3.7 Photophysical and electrochemical properties
In order to further gain some insights into the excellent performance of
bi-heterostructured O/ZCS/P-3 cages,
various electro-/photo-chemical characterizations are carried out as
displayed in Fig. 8. The most accelerated charge migration kinetics in
O/ZCS/P-3 is clearly reflected by
the significantly increased photocurrent response as shown in Fig. 8a.
Moreover, electrochemical impedance spectra (EIS) exhibit that
ITO/O/ZCS/P-3 electrode possesses a
smaller high-frequency semicircle compared with other three electrodes
(Fig. 8b), indicating a lower electron-transport resistance in the
O/ZCS/P-3 material that ensures the faster charge migration. On the
other hand, steady-state photoluminescence (PL) quenching reveals the
most inhibited recombination of light-excited electron-hole pairs in
O/ZCS/P-3 (Fig. 8c). Furthermore, time-resolved photoluminescence (TRPL)

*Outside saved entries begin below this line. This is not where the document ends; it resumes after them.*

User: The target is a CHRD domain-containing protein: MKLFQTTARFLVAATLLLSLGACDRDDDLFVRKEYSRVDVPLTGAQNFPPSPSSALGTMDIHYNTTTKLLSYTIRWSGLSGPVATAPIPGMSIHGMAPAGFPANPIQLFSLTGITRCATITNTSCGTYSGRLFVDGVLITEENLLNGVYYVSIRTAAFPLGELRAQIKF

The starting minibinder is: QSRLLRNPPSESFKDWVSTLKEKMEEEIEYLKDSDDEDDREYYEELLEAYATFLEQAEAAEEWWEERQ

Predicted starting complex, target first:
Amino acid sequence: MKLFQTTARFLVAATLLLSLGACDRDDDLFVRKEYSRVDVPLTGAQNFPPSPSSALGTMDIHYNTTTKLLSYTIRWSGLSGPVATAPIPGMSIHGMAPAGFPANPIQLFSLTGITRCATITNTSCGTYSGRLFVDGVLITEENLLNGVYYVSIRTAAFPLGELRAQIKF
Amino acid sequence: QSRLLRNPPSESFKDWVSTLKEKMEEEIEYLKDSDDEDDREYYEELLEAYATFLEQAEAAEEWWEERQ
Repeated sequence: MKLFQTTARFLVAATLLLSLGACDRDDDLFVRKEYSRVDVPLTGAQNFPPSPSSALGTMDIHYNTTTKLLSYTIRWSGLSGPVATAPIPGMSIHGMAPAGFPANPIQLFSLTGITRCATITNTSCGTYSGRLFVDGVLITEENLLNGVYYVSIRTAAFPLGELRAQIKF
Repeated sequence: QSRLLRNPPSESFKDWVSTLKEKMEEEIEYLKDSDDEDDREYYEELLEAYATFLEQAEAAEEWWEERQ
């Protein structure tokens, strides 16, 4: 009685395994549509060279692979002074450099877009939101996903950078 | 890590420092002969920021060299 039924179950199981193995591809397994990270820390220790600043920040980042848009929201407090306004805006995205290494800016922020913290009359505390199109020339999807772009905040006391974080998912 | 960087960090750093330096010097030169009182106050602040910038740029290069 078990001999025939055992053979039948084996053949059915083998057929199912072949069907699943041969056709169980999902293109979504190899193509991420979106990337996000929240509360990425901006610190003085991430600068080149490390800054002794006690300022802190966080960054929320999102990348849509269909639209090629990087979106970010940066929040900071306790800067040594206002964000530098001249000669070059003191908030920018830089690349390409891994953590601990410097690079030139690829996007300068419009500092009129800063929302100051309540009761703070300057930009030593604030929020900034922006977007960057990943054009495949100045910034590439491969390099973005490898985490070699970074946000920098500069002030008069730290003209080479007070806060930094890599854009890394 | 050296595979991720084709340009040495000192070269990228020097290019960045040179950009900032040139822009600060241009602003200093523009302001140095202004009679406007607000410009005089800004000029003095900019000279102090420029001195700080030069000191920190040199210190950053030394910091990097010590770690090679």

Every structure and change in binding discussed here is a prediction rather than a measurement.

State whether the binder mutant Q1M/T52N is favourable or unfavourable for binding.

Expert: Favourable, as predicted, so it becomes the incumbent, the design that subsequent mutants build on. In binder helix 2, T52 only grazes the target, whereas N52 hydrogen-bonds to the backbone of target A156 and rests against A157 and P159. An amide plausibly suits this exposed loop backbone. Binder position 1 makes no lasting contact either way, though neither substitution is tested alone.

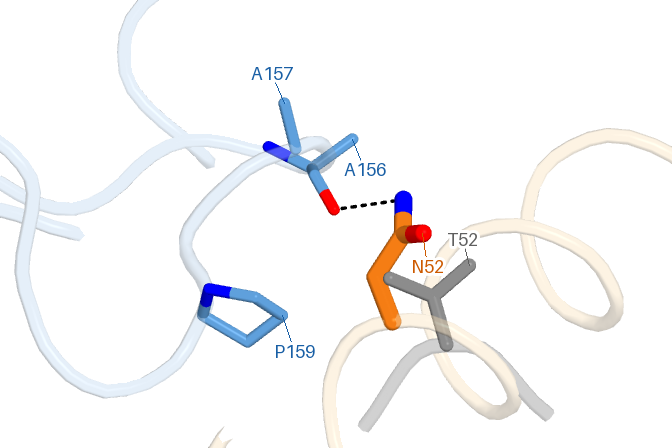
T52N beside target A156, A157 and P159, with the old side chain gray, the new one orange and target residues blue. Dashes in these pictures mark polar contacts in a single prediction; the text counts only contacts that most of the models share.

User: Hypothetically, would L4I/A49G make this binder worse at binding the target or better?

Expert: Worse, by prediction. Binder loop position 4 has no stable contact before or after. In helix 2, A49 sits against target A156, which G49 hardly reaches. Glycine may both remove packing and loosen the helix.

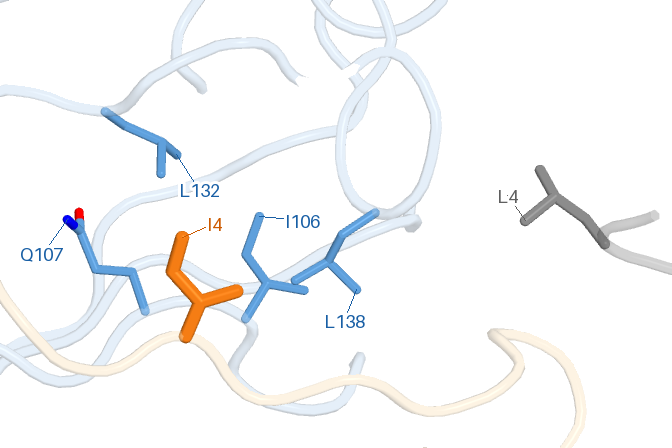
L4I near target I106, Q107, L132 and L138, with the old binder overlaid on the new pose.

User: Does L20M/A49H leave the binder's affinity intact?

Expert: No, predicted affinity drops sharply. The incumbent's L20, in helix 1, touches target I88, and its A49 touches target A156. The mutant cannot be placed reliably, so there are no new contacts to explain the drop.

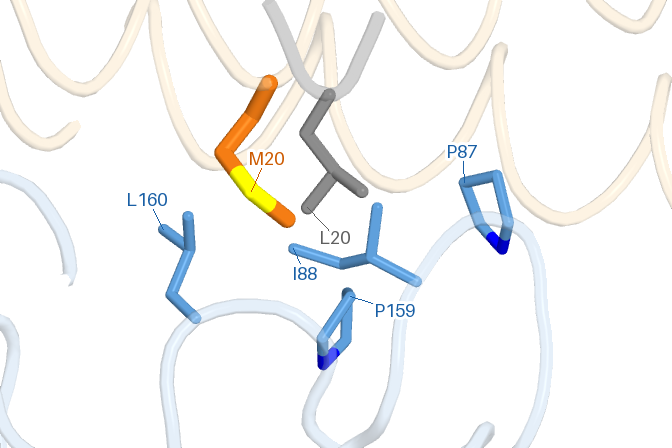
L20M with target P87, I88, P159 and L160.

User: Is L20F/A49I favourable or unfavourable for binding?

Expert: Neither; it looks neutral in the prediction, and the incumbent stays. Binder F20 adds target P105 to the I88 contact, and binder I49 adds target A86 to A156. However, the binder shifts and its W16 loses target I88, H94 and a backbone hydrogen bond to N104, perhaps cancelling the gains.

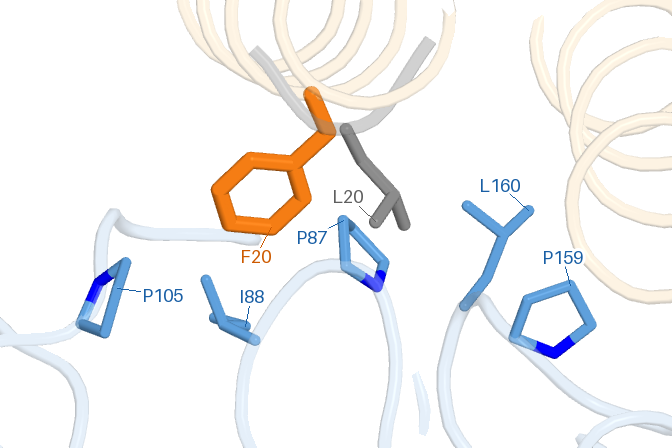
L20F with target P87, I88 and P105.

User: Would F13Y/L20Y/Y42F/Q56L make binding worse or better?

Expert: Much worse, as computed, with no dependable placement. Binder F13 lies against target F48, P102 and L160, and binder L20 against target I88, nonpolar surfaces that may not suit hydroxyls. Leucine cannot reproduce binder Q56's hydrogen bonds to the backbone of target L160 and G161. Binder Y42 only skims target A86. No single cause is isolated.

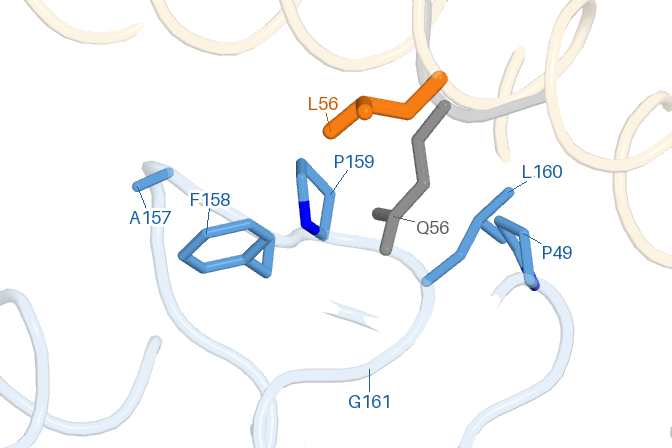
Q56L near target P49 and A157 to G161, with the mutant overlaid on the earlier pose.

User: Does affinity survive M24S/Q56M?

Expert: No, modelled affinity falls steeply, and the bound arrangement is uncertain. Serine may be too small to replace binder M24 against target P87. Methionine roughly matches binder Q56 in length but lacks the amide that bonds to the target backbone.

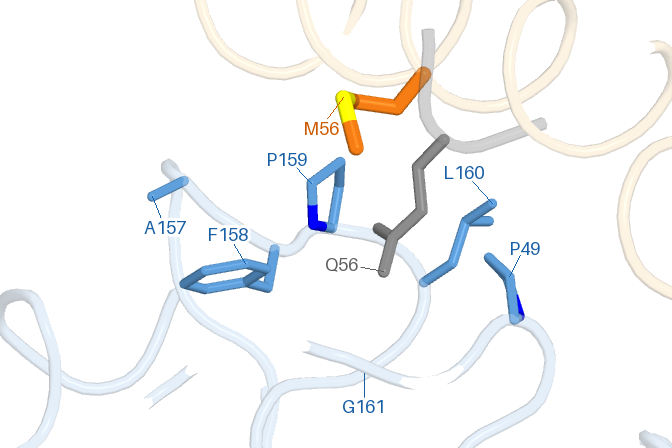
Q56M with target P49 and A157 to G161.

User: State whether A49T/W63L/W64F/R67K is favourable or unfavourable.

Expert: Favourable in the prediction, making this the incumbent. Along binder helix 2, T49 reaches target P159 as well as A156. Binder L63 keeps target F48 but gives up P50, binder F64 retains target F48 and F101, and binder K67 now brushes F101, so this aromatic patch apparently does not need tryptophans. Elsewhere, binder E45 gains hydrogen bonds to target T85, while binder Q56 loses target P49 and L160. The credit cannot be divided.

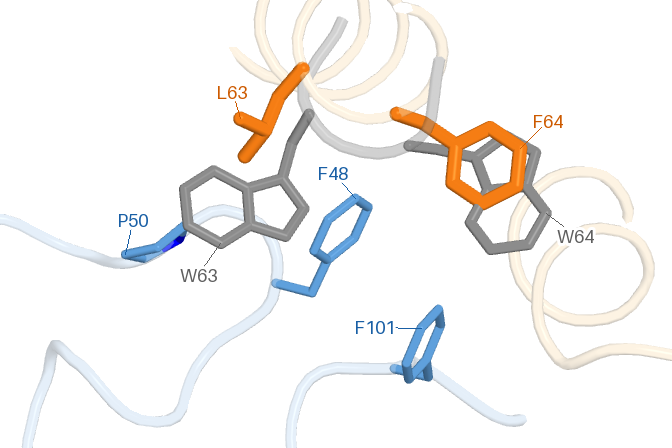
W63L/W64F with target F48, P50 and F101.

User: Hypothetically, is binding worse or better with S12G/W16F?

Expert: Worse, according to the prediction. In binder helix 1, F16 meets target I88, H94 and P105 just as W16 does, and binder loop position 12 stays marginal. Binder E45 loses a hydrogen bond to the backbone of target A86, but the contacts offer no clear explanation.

spectroscopy is applied to investigate the charge carrier dynamics of
the as-prepared semiconductors (Fig. 8d). The decay kinetics of
O/ZCS/P-3 exhibits shorter average lifetime (1.62 ns) in comparison with
those of ZCS (1.78 ns), ZCS/CoP (1.75 ns) and ZCS/
Co3O4 QDs (1.70 ns), which signifies the
O/ZCS/P-3 can faster promote the
separation of photo-induced charge carriers. These results verify the
faster separation and migration of light-excited charges in O/ZCS/P-3,
thus leading to the high-performance H2 evolution.